We continued on to Seaview where we entered the Members Only  yacht club (more...) and asked if we could have coffee even though we weren't members.  They said yes so we sat outside and admired the view across to the main land.  Our coffee drinking (with half a KitKat) was interrupted by a large blast and after a few minutes some more blasts.  A yacht race was about to start.  How the other half live -  11am on a Tuesday morning at the beginning of June on the Isle of  Wight!  After coffee we continued along the coast but weren't sure if we were walking along a private part of the coast. Anyway we walked up through a private garden and back onto the coastal path. We admired an elegant building. We nearly clambered over some rocks but got our shoes slightly wet as we walked along the shore into Priory Bay. 

Half way along the bay we walked up to the hotel (more...), past a couple of tents in the grounds and said hello to the sole man sitting in the outside dining area. At reception we enquired of Emily if we could have a drink and a sandwich for lunch.  Yes we could but we would have to wait forty five minutes before ordering lunch.  We could have drinks straight away so we ordered two bottles of Goddards Fuggle Dee Dum and were aghast when a request for £9.50 was made.  We retreated with the menus to a  shady spot under a very large oak tree. We chose crab sandwiches at £8.50 each.  This is not a cheap hotel.  After slowly downing our bottles we decided to order two more and the sandwiches.  The reception desk was now being looked after by Delphine, a young French lady from north of Grasse in eastern France.  She had come to the island to be with her fiancé who worked at the hotel.  We learnt that the helicopter parked close to the first tee of the hotel's nine hole golf course was owned by a Russian who had arrived with two ladies. What fun the other half have.  Our crab sandwiches arrived with foraged salad, buttercups and crisps together with a small bowl of chips. The sandwiches were vary tasty and we were glad to wipe our mouths with the freshly laundered linen napkins.  'Serviette' would be the wrong word to use.  We left the hotel passing the cottage where Mark stayed with Janet and Toby. 
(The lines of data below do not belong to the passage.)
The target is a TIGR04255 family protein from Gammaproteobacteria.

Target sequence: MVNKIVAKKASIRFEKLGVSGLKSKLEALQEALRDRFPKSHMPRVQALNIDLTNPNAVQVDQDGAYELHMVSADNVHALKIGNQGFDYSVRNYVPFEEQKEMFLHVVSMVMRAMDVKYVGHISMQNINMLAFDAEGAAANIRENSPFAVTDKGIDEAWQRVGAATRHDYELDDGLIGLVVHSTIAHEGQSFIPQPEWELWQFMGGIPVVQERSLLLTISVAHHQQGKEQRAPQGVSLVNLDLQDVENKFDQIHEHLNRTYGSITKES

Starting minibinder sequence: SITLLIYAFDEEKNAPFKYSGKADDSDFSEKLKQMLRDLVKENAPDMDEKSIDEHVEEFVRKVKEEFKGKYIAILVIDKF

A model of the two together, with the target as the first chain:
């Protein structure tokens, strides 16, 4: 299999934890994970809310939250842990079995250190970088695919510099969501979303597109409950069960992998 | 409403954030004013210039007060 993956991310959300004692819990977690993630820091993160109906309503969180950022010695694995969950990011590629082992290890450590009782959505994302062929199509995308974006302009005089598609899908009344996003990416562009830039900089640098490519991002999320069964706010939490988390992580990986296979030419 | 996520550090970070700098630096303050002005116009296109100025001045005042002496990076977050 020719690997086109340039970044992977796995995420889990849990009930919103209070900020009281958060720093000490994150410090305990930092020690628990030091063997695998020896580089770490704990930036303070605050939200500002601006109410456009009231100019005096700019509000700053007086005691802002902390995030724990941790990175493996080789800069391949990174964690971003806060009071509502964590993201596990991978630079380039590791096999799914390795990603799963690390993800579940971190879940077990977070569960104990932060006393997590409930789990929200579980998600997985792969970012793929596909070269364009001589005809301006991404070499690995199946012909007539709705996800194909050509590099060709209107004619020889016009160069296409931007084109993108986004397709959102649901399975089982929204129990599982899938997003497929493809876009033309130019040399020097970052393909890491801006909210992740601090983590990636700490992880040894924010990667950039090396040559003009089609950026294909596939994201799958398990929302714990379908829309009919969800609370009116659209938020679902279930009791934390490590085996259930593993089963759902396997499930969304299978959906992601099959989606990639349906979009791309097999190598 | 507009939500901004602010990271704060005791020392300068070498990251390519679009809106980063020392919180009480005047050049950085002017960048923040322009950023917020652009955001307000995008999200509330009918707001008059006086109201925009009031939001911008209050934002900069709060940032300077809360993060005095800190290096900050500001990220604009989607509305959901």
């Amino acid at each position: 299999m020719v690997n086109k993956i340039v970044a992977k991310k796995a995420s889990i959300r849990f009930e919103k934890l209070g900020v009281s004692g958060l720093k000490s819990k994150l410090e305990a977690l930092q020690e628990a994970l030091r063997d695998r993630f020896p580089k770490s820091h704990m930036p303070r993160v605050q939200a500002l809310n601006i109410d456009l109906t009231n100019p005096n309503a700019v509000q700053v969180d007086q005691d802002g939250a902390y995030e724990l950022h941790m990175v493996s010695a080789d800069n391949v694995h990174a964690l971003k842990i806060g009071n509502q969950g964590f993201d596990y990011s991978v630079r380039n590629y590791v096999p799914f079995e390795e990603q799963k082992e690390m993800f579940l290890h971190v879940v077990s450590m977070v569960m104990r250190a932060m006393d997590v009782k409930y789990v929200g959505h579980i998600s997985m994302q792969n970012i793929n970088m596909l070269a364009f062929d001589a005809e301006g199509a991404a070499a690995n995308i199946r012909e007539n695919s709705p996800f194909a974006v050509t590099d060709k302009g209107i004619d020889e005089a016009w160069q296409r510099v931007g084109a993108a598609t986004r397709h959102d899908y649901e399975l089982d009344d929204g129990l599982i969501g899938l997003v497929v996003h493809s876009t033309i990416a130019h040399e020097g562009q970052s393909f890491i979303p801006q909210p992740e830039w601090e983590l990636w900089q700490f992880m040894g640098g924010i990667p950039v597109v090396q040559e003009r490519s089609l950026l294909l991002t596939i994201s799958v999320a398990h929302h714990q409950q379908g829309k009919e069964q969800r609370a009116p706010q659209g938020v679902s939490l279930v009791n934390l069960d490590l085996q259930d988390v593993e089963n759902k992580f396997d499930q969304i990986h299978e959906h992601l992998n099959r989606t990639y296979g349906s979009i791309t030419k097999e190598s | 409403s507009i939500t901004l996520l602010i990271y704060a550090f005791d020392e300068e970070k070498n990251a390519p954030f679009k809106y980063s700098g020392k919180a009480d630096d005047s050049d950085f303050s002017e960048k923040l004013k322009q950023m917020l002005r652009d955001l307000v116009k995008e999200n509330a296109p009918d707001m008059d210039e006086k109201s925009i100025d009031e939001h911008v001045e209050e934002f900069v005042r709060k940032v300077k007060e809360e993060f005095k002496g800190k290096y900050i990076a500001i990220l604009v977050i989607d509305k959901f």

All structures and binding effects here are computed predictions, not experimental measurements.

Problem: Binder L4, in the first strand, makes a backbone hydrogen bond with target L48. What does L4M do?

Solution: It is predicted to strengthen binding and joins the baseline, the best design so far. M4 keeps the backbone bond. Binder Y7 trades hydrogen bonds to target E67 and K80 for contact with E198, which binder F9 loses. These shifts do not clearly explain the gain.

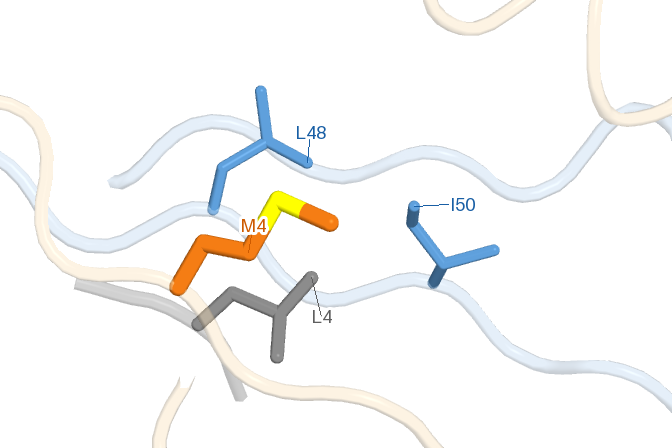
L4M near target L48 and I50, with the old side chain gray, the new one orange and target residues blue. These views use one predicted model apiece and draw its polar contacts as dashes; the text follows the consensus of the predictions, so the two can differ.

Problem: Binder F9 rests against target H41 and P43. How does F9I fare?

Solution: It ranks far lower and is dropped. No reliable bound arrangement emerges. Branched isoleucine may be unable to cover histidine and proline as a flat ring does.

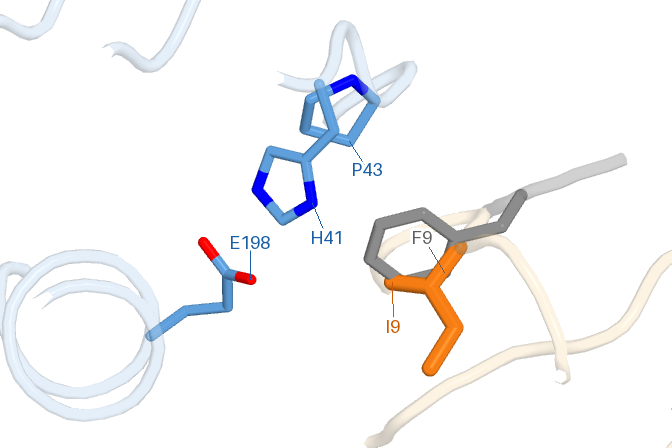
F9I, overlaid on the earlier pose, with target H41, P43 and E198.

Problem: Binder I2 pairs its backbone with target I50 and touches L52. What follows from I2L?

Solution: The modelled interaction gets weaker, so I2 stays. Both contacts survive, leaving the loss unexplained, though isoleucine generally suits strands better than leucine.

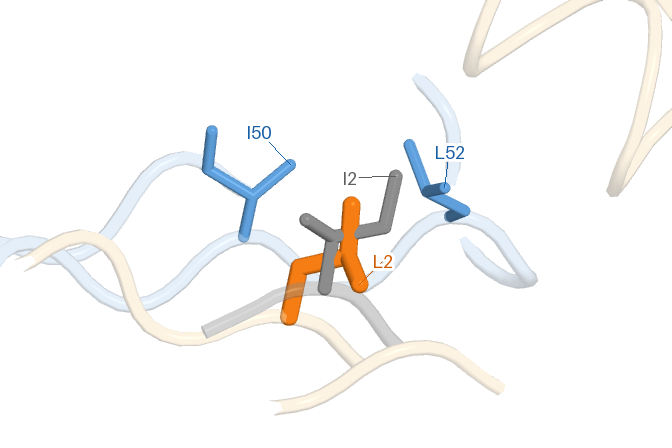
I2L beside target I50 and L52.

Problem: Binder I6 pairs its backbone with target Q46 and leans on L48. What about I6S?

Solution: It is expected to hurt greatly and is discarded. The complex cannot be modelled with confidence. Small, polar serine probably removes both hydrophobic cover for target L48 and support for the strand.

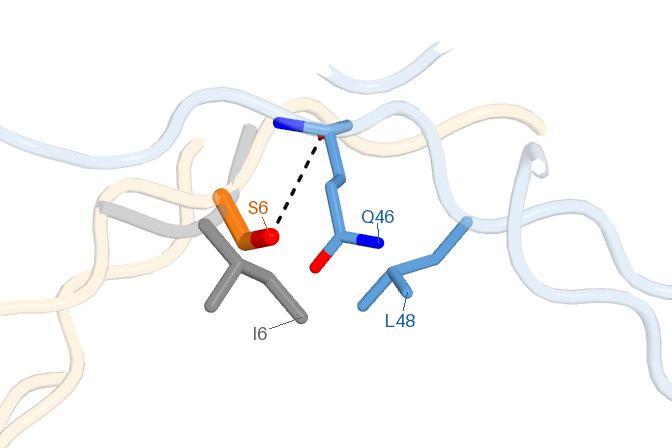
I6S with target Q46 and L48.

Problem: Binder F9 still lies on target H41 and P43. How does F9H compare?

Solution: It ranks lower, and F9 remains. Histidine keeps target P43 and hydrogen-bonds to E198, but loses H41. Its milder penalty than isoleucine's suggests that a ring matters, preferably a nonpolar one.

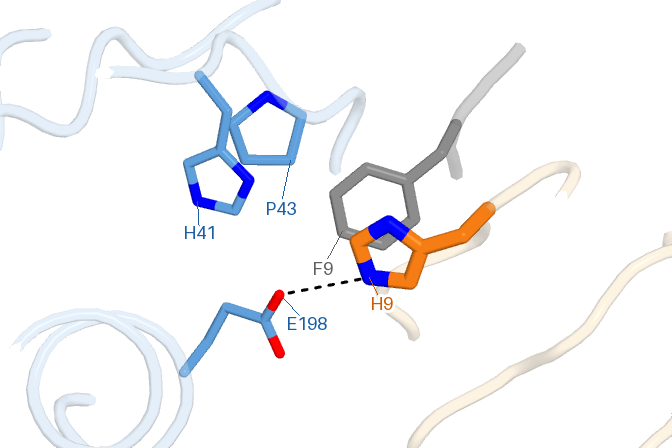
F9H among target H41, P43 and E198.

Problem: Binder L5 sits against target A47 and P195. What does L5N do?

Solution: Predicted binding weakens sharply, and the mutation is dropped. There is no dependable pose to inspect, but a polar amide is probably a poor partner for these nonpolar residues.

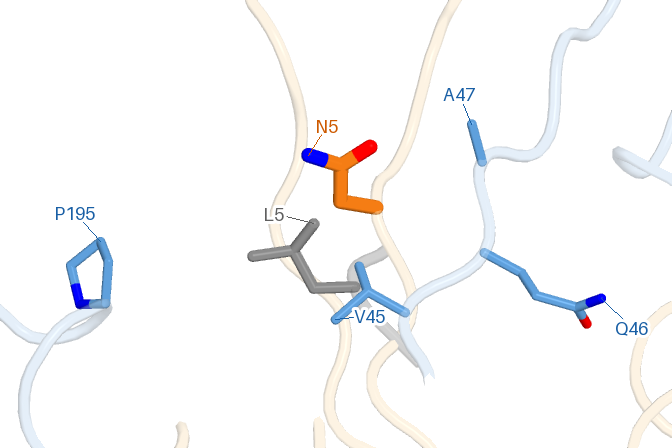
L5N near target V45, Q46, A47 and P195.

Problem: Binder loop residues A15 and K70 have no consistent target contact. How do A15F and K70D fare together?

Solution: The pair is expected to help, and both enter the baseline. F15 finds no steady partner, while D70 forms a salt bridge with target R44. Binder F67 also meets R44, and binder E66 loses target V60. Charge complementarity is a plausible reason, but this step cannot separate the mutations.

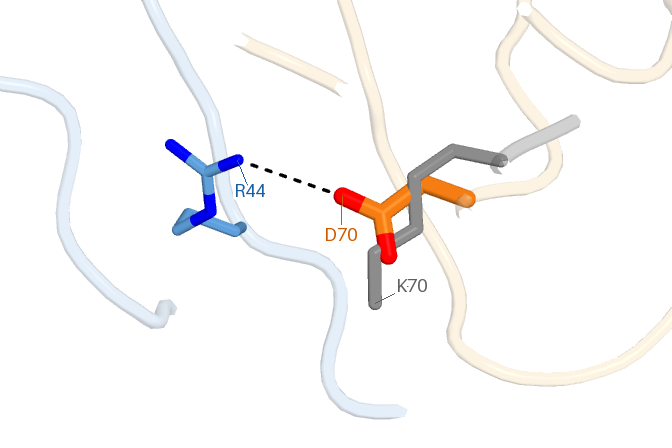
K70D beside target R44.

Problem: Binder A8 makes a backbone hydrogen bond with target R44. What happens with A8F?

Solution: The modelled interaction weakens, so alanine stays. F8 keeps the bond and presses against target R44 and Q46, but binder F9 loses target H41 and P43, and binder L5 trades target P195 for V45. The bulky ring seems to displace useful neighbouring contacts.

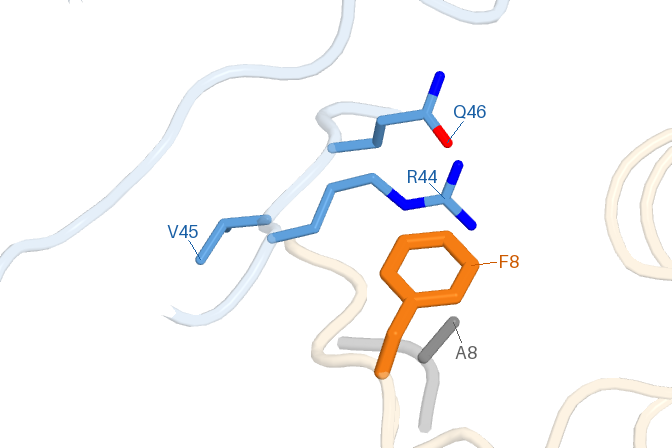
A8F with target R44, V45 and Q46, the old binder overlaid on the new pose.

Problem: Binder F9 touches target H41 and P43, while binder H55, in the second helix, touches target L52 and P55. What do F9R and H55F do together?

We rejoined the coastal path before diverting off to walk through the Nodes Point caravan park. Mark likes well appointed caravans in parks. We arrived close to the beach and walked along a road past the old golf course club house.  We walked over the disused golf course to walk along the causeway on the outskirts of  St Helens to the remains of St Helens church. We walked amongst a smart estate following the coastal path but where it turned in the direction of Bembridge we sought help to guide us to Brading.  It took us up through a modern estate to a large expanse of  grass and walked onto another patch of grass and asked if a way we'd seen on the map was still a footpath but it wasn't so we walked further along the road to Brading.  We turned off the main road onto the disused Brading to St Helens railway.  We walked through Brading Marshes to the end of the track and then along a narrow track to where we met the junction with the Yar River trail.

We walked to  Brading station where we found it was being run by an elderly couple.  It had won a Railway Heritage award which hangs as a plaque on the wall.  There is a small museum for railway enthusiasts.  We had a mug of  tea and a piece of cake. The train arrived and took us to the terminal at the end of Ryde Pier. The catamaran was waiting and whisked us back to Portsmouth Harbour.  Graham dropped Mark at his home and, after another mug of tea, left for home.  What a delightful day we had had.